Домна хотела ответить, что нет, но остановилась. Из книг знала, что крестят при родждении – может, до детского дома что и было? Не таясь, так и ответила.
Поп вздохнул. «Что привело-то?»- спросил участливо.
«Нужда»- просто ответила Домна.
«В чем нужда?»- допытывался священник.
Домна задумалась. Прислушалась к своим чувствам, помедлила. И вдруг, как подсказал кто-то: «Прощения хочу, давит»-и руку слева к груди прижала.

Потом  рассказала отцу Иннокентию (это потом она узнала, как его зовут) и про сон, и про аборты и про всю жизнь свою. И так легко было рассказывать, и не стыдно вовсе даже про срамные желания ночных забав с мужиками, что сама себе потом удивлялась.
«Да, грешны мы на этой земле, Домнушка…- задумчиво подвел итог батюшка- только про сон тебе ничего не скажу, соблазн это, церковь ни волховства, ни сонничества не одобряет. Но то, что пришла, знать, Господь надоумил. Мы сюда разными путями приходим. Я ведь тоже не всегда Богу служил. В госпитале когда очнулся после того, как чудом выжил после Курска, зарок дал. Семинарию окончил, когда комиссовали. Вот теперь здесь храм строю»

Домну поразил его рассказ: она всегда считала, что в священники попадают какие-то ненормальные люди, не живущие обычной жизнью, может даже душевно-нестабильные. За столько лет работы не мало от психов наслушалась религиозной бредятины.
А священник продолжал: «Помочь тебе только Бог сумеет, коли ты сама в себе его откроешь. Я же поспособствую, если хочешь, могу тебя окрестить. Даже если крещена, церковь это допускает, коль не помнишь и не уверена. Но сначала очистись душою от дел твоих грязных. За все, что творим плата взимается.»

В каком-то порыве благодарности за участие и предложение поддержки, Домна дала согласие на процедуру восцерковления. И потом целых полгода выполняла все распоряжения и требы по очищению души деянием: стояла часами на коленях, молилась, повторяя выученные малопонятные слова, постилась, работала в церковной лавке, катала свечки из воска… В положенный срок  ушла в декрет и родила мальчика, которого назвала Василием.

Домна прожила долгую и не самую легкую жизнь. Алка задержалась рядом с нею в вековухах, чуть было не разделила судьбу матери, но когда ей уж стукнуло 35, познакомилась и быстро вышла замуж за разведенного мужика, военного, который детей от нее не требовал – в первом браке осталось двое, треть зарплаты отстегивал. Василий женился во-время, после армии, отселился, детей завел, но как десятки тысяч советских мужиков, рождения 50-х, рано запил, с женой жил как кошка с собакой, к матери захаживал редко.

С той памятной пасхальной беседы в храме, Домна осознанно ушла в религию.

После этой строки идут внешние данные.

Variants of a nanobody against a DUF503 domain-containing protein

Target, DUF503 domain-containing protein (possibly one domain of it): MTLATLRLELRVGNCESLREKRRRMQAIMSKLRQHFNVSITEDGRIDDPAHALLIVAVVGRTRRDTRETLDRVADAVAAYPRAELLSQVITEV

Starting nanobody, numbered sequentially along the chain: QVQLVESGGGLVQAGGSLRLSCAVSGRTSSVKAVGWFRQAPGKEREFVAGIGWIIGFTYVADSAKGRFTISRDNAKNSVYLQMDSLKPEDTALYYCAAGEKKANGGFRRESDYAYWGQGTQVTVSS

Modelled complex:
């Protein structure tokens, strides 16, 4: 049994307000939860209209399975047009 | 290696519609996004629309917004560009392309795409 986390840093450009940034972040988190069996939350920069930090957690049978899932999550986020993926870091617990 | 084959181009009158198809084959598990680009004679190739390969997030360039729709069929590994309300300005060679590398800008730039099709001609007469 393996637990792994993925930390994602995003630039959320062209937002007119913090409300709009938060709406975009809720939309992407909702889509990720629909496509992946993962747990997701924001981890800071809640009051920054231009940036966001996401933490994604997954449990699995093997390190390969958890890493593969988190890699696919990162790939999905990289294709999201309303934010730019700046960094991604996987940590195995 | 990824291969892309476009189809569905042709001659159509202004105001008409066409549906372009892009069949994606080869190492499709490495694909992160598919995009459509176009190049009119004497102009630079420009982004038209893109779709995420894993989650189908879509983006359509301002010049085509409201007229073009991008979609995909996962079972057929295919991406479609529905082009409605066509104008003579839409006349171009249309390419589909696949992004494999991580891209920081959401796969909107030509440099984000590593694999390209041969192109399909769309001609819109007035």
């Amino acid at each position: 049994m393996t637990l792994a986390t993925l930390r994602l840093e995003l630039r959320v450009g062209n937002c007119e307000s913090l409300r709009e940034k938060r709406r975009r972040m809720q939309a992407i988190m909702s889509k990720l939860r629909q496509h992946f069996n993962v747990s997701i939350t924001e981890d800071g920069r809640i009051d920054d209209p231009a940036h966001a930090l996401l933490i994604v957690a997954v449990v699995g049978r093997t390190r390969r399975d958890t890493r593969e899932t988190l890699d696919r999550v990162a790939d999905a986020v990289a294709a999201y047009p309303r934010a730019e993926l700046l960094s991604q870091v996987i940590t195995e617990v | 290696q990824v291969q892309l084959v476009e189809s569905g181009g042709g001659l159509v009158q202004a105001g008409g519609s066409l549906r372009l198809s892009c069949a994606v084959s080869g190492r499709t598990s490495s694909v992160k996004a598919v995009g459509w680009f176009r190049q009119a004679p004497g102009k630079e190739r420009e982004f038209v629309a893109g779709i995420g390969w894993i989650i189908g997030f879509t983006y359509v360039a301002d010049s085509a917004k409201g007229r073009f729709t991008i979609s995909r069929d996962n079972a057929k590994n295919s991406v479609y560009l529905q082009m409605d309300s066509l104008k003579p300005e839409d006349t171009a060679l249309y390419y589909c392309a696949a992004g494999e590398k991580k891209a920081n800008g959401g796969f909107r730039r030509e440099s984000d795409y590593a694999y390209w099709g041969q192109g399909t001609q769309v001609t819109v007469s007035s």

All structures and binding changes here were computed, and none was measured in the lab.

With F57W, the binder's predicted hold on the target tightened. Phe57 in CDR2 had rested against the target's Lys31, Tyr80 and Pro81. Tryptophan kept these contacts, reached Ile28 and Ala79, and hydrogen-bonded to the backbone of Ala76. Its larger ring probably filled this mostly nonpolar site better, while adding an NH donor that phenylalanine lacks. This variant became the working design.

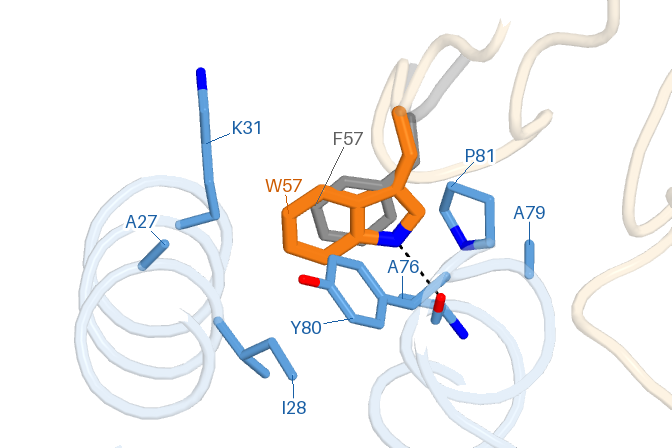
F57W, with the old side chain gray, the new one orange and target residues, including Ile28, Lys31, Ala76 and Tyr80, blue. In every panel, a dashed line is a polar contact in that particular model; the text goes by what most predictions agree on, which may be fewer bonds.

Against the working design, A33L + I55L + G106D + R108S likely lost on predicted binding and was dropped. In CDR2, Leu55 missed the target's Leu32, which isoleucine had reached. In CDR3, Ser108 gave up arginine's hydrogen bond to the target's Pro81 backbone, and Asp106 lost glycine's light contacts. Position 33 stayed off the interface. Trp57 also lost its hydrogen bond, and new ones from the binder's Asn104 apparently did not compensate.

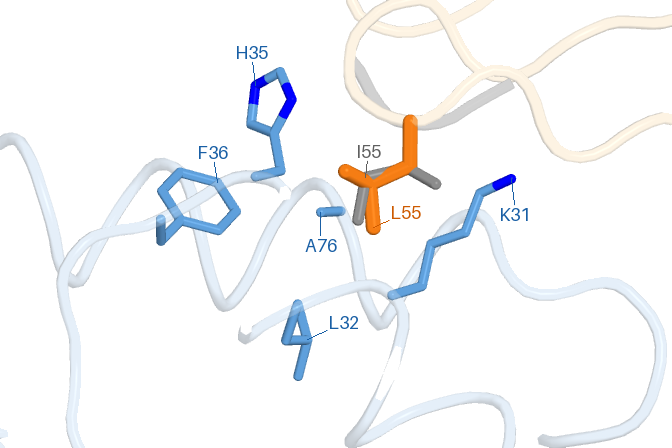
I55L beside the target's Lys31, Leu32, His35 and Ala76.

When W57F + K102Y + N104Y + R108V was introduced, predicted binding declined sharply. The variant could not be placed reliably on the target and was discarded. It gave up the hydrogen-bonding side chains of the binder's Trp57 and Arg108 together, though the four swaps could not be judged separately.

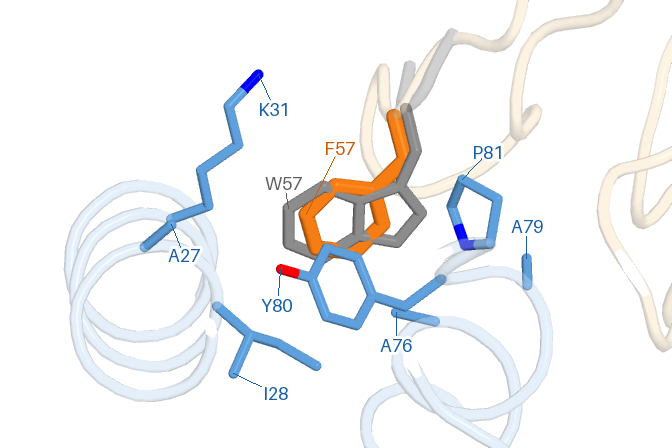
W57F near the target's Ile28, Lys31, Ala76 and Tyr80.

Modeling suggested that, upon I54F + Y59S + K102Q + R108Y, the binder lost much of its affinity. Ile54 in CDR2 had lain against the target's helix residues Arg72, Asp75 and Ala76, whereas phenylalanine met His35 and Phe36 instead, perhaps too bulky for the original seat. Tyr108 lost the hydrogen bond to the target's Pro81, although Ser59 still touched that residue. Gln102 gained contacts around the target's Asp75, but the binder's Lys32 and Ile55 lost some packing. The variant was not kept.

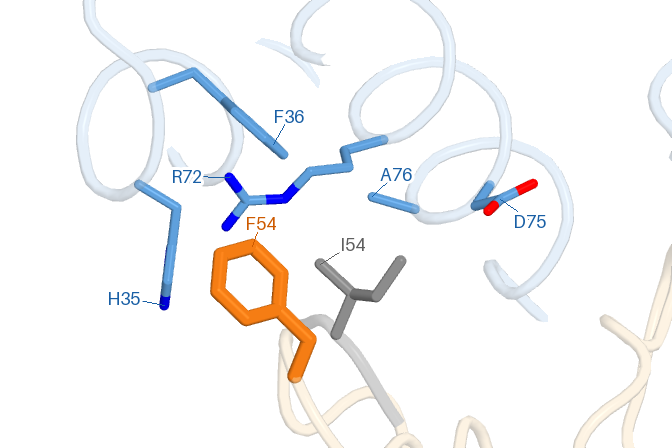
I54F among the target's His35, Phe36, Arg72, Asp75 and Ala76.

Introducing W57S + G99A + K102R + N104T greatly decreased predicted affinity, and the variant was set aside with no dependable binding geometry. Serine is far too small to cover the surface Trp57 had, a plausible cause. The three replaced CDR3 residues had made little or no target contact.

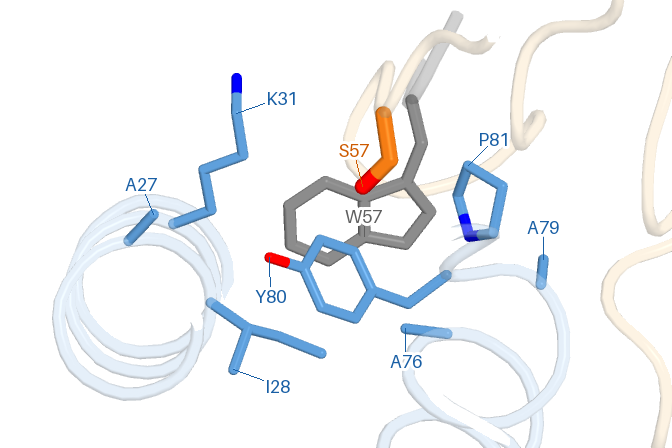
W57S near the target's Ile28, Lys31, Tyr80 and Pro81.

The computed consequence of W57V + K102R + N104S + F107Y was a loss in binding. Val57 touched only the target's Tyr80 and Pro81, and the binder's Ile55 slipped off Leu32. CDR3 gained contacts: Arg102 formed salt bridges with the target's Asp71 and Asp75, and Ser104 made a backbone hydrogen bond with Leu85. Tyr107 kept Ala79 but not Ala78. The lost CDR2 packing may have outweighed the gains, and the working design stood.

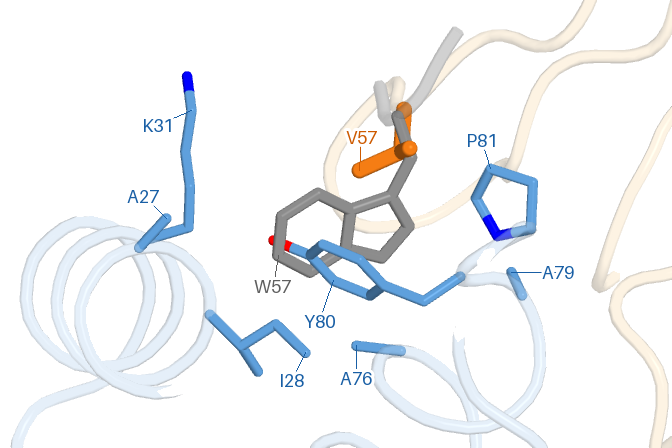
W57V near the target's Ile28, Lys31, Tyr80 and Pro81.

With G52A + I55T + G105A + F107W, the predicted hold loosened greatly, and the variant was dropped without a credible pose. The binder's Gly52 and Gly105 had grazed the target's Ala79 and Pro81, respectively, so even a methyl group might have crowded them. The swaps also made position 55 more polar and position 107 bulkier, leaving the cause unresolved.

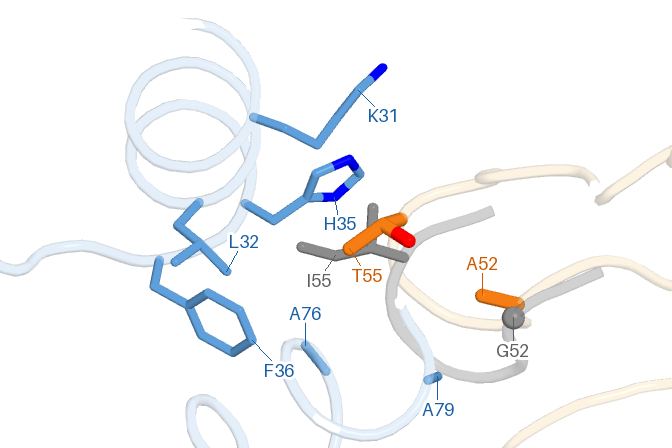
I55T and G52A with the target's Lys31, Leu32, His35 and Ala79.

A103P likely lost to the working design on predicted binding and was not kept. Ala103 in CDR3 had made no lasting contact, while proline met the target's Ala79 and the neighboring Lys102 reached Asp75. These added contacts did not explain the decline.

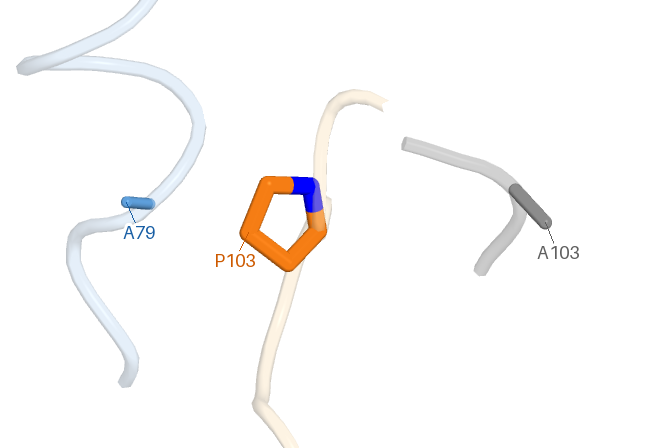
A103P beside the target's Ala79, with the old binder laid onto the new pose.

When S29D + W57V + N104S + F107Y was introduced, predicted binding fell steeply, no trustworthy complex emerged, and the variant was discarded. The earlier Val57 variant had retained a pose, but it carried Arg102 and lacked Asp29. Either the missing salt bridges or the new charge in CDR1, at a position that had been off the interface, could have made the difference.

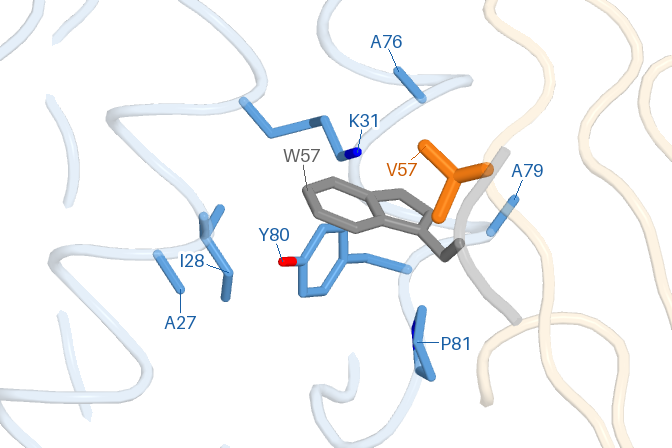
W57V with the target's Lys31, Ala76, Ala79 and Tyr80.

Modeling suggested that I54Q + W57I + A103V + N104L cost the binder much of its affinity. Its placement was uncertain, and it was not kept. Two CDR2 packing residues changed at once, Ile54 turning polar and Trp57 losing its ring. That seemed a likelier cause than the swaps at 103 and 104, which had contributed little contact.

Ее практичность и хватка сказались даже в этом: бессменный церковный староста, безупречное исполнение ритуалов – все это она проделывала без ханжества, с глубокой признательностью к тому, кого называла Отцом всевышним. Во благо ему усмиряла нрав свой, никогда ни проявив порочного осуждения ближнего, помогая тем, кто нуждался в добром слове и совете – как она сама, когда впервые переступила порог Храма. Многим стала матерью крестной.
Ей самой  мать больше никогда не снилась.